3. A detailed review of using RapidMiner to implement the algorithm, by describing the commonly used setup options. If possible, we expand the use case introduced at the beginning of the section to demonstrate the process by following a set format: we describe a problem, outline the objectives, apply the algorithm described in the chapter, interpret the results, and deploy the model. Finally, this book is neither a RapidMiner user manual nor a simple cookbook, although a recipe format is adopted for applications.

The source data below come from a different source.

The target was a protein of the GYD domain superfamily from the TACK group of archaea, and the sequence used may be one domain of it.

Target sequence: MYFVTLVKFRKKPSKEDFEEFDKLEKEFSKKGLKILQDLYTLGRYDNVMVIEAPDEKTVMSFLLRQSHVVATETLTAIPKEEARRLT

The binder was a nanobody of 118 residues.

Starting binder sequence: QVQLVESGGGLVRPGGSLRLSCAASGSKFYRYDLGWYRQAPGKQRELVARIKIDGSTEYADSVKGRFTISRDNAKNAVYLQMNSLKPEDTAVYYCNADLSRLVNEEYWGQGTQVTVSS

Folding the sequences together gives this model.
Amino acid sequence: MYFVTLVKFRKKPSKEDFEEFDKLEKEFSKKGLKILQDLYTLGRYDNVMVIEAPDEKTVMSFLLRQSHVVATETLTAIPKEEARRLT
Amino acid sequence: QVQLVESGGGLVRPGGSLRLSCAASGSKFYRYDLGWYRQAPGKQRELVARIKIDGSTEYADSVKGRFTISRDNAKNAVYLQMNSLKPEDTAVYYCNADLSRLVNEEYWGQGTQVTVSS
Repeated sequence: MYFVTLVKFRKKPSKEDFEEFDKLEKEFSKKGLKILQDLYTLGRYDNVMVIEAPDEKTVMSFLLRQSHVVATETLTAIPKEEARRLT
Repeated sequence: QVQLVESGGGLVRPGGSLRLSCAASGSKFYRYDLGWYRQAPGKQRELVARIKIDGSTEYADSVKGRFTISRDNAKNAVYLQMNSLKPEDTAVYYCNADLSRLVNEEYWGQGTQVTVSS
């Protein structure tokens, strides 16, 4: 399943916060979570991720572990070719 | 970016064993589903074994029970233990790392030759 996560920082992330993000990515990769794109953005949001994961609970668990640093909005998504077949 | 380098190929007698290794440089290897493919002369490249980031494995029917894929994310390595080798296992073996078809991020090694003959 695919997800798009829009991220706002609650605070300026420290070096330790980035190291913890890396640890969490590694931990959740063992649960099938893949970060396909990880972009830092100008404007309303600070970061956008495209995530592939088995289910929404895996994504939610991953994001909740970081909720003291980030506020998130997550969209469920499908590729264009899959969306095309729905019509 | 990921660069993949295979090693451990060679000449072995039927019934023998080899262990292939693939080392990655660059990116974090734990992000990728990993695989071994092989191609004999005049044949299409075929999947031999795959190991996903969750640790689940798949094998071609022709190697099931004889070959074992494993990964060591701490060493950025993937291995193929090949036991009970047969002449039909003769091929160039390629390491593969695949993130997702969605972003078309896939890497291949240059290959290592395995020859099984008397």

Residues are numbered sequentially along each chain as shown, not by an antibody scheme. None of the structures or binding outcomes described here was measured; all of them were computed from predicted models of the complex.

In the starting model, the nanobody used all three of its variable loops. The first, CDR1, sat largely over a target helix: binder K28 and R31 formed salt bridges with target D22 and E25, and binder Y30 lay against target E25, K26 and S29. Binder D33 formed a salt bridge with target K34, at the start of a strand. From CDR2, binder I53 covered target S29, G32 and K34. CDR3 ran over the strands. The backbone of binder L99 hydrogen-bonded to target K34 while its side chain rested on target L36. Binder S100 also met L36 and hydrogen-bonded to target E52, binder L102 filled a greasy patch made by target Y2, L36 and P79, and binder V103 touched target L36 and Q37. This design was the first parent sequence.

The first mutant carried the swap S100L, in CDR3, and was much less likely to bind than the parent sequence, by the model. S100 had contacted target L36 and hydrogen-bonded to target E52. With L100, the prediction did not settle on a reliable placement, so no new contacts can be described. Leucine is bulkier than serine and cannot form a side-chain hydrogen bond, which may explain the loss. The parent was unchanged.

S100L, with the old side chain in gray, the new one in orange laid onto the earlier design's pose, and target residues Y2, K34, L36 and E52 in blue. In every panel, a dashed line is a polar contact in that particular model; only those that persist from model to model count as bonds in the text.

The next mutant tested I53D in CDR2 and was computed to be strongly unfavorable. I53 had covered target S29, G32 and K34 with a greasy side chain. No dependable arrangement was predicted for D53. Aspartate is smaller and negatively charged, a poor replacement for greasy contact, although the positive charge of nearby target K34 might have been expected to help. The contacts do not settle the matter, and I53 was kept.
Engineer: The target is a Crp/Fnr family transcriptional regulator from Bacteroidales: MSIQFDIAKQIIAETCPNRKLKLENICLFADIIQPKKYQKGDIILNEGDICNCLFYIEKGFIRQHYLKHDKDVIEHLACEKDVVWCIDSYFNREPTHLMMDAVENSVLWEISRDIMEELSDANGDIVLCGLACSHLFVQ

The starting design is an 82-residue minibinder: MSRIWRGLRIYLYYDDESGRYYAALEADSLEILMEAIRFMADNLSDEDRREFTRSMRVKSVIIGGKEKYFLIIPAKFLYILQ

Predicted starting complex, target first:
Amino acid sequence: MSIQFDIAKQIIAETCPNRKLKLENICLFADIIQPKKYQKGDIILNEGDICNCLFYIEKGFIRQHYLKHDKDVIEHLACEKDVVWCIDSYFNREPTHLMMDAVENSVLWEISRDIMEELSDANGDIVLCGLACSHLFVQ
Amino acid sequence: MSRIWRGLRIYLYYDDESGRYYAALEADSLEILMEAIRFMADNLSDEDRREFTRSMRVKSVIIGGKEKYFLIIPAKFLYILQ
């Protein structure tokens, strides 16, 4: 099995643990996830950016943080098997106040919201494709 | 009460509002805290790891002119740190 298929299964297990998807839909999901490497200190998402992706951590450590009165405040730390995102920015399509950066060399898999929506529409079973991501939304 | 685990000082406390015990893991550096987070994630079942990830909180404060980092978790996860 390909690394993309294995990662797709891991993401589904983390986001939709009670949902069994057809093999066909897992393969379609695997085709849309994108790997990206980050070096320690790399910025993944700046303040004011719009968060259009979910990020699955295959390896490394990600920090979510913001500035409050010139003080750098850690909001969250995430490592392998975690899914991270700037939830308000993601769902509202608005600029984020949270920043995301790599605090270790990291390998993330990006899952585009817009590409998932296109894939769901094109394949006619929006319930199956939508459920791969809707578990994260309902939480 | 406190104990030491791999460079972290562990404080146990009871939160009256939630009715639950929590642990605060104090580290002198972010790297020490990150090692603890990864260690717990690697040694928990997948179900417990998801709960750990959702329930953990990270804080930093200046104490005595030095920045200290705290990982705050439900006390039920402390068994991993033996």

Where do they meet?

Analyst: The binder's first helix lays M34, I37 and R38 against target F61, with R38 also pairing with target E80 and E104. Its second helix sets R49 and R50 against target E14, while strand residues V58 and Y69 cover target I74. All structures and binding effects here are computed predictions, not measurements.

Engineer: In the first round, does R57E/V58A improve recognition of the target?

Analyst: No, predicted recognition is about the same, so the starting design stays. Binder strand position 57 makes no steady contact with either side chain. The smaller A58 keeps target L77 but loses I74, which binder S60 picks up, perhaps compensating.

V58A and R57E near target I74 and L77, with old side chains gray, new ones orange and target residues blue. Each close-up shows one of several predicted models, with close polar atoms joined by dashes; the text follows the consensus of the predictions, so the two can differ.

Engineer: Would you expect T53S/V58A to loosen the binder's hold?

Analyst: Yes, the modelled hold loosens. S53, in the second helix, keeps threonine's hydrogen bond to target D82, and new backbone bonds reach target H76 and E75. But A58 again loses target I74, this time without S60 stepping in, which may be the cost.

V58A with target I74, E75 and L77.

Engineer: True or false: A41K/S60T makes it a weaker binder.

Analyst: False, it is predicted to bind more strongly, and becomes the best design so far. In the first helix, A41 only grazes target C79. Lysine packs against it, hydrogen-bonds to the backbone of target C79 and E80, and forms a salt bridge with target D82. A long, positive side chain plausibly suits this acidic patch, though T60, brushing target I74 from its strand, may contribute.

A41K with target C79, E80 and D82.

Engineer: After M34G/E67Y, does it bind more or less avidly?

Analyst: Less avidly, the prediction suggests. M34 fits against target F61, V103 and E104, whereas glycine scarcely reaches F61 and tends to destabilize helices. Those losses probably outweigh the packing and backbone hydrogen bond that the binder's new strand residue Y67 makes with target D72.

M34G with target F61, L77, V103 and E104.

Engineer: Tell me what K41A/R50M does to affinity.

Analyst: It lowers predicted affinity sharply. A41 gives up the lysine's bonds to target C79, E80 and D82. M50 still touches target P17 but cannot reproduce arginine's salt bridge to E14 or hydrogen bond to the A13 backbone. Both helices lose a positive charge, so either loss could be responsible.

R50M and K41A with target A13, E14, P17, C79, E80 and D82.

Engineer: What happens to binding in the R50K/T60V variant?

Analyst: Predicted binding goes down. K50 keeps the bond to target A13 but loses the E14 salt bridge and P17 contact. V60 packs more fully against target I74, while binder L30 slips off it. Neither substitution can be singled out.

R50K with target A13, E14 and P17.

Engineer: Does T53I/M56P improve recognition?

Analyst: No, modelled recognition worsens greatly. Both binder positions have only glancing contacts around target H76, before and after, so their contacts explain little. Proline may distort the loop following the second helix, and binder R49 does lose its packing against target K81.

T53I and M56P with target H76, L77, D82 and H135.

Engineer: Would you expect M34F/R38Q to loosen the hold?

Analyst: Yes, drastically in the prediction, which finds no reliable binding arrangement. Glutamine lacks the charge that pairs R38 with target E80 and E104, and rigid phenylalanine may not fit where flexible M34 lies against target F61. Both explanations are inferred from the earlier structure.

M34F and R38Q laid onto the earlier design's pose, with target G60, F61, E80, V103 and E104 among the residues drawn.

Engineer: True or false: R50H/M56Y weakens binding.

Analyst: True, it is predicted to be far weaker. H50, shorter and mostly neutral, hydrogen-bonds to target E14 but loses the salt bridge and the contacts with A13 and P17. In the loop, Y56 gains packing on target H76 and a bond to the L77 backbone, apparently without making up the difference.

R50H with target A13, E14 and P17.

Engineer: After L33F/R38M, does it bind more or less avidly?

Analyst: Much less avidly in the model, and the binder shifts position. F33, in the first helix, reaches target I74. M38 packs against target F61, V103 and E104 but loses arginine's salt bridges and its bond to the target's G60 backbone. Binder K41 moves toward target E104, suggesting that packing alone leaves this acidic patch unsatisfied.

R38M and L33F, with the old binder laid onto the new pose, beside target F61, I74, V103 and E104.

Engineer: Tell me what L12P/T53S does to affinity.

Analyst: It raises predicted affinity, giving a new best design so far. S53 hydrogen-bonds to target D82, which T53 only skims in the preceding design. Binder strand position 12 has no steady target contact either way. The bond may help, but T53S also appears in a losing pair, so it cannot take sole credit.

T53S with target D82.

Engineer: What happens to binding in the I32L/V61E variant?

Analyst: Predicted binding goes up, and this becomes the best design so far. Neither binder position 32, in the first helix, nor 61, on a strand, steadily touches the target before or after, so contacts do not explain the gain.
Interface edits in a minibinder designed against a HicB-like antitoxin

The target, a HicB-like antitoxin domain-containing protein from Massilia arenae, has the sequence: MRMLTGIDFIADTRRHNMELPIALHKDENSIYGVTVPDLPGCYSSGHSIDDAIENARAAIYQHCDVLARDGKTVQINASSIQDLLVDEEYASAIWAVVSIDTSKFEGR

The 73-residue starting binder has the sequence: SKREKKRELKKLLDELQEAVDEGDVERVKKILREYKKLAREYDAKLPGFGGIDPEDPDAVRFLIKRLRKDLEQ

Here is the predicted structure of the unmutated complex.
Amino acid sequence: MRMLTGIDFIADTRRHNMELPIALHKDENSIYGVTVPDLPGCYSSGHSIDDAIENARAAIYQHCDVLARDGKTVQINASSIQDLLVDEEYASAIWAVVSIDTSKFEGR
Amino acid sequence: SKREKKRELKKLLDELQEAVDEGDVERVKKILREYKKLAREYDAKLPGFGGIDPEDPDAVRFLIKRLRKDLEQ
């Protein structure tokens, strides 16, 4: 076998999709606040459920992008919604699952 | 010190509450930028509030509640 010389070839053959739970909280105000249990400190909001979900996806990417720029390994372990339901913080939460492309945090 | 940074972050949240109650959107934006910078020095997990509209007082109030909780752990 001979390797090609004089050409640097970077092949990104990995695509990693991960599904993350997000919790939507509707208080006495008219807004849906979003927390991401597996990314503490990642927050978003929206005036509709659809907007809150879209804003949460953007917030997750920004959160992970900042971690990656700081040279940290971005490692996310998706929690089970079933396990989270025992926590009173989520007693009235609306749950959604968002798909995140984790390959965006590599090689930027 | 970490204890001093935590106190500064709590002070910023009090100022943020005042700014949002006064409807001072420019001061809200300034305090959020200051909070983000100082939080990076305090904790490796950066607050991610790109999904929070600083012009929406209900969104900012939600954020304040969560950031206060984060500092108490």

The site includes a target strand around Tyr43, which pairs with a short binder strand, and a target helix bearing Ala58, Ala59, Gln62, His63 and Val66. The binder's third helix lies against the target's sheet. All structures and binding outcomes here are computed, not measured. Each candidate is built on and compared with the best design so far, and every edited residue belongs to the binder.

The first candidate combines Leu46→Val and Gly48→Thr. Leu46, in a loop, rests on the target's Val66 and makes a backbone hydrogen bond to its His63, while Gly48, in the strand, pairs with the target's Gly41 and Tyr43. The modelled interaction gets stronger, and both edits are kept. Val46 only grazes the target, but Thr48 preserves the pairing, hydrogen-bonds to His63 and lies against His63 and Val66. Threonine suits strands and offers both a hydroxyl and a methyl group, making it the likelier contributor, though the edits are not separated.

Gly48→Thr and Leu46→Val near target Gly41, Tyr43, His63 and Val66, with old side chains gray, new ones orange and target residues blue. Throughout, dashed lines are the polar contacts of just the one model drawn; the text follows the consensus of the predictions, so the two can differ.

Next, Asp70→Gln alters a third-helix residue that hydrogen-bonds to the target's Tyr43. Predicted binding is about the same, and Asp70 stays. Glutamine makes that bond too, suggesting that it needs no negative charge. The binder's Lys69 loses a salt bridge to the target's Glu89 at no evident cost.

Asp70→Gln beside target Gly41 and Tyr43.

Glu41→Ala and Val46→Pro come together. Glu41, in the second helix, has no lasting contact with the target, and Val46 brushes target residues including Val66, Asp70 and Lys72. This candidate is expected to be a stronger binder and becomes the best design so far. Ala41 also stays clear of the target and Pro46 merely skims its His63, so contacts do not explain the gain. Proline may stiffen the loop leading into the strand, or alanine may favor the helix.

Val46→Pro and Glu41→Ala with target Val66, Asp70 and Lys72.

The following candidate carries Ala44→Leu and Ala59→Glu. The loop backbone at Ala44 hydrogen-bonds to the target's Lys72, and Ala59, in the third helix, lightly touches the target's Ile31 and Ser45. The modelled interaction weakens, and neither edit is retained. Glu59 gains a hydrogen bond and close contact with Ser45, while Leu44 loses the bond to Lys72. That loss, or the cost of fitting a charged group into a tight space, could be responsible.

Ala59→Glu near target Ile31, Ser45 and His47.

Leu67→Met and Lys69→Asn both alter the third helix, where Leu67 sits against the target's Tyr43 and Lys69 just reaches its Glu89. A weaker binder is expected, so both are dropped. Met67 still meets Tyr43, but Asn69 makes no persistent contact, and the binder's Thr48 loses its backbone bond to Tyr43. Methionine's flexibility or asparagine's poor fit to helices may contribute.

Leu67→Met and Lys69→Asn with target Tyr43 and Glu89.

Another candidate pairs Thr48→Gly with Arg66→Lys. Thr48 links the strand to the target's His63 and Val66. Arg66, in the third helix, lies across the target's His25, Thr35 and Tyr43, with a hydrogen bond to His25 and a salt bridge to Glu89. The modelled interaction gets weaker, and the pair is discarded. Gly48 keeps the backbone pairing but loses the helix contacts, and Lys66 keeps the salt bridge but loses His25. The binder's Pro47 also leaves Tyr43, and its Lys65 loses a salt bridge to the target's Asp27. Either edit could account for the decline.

Analysts, finance, marketing, and business professionals, or anyone who analyzes data, most likely will use these advanced analytics techniques in their job either now or in the near future. For business executives who are one step removed from the actual analysis of data, it is important to know what is possible and not possible with these advanced techniques so they can ask the right questions and set proper expectations. While basic spreadsheet analyses and traditional slicing and dicing of data through standard business intelligence tools will continue to form the foundations of data exploration in business, especially for past data, data mining and predictive analytics are necessary to establish the full edifice of data analytics in business. Commercial data mining and predictive analytics software tools facilitate this by offering simple GUIs and by focusing on applications instead of on the inner workings of the algorithms. Our key motivation is to enable the spread of predictive analytics and data mining to a wider audience by providing both conceptual framework and a practical “how-to” guide in implementing essential algorithms. We hope that this book will help with this objective.